## Exercise requirements
Report how many lines in the following entries contain "predicted". Nothing else should be given.

[Records from a collection]
************

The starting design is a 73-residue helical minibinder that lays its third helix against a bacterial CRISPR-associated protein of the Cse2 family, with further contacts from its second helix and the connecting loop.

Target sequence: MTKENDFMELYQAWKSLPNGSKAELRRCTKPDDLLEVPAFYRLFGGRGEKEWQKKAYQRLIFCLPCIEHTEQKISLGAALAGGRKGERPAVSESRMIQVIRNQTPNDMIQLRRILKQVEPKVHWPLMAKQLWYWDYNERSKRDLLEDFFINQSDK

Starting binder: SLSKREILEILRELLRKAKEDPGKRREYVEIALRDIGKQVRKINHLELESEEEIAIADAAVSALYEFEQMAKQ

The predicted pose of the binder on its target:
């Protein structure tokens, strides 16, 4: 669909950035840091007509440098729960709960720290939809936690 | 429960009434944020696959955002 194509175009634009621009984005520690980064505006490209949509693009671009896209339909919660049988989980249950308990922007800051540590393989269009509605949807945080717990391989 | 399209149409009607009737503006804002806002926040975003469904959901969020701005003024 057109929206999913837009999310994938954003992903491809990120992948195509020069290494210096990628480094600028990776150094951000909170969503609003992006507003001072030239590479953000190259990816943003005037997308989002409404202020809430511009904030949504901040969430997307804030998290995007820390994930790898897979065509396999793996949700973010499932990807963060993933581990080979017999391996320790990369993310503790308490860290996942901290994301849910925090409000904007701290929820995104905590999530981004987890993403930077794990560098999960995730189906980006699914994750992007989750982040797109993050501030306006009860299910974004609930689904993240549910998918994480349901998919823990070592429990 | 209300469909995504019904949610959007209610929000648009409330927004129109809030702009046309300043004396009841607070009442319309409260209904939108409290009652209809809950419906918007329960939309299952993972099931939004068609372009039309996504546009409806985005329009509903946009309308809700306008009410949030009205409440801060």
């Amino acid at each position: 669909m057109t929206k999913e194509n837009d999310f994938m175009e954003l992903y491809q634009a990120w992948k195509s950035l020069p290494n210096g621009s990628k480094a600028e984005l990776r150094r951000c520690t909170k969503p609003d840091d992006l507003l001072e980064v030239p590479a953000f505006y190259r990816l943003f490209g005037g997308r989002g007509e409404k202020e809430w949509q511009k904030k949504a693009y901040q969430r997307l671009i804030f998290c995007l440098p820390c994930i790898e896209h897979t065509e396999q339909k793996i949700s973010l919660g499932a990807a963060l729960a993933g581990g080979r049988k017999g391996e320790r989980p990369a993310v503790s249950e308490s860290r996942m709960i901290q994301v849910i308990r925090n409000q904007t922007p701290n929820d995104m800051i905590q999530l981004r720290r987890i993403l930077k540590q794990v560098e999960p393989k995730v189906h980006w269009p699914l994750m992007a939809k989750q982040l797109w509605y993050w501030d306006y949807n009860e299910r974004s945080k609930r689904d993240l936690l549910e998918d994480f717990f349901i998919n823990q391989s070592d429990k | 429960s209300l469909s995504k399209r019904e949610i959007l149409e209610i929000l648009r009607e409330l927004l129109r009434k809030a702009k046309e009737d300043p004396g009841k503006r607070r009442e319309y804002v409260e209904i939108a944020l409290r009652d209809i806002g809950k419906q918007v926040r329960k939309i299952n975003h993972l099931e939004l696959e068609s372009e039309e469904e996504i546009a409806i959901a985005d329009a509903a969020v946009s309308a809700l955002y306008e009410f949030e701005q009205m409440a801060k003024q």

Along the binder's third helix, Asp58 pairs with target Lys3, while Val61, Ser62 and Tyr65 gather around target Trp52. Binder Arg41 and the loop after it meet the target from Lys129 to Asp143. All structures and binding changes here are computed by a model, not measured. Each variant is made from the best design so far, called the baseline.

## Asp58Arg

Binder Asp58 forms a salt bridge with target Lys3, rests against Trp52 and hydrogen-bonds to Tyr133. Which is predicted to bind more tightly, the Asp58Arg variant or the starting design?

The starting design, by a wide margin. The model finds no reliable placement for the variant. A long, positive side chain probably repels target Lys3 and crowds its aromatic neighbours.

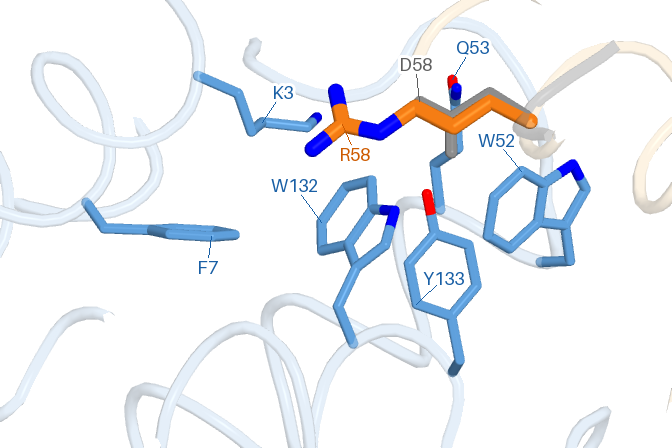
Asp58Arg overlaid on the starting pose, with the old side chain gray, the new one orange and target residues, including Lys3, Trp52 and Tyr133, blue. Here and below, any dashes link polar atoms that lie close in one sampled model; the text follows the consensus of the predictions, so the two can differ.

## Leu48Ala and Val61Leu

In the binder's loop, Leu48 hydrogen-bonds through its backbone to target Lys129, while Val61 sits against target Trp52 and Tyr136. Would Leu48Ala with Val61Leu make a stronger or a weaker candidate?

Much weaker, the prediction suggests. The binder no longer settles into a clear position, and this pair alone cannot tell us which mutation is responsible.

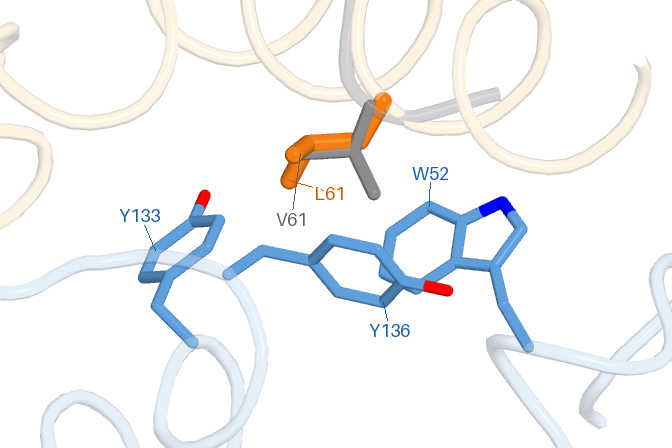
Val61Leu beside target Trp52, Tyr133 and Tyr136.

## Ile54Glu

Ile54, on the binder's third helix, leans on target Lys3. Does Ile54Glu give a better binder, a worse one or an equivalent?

************

## Response below
2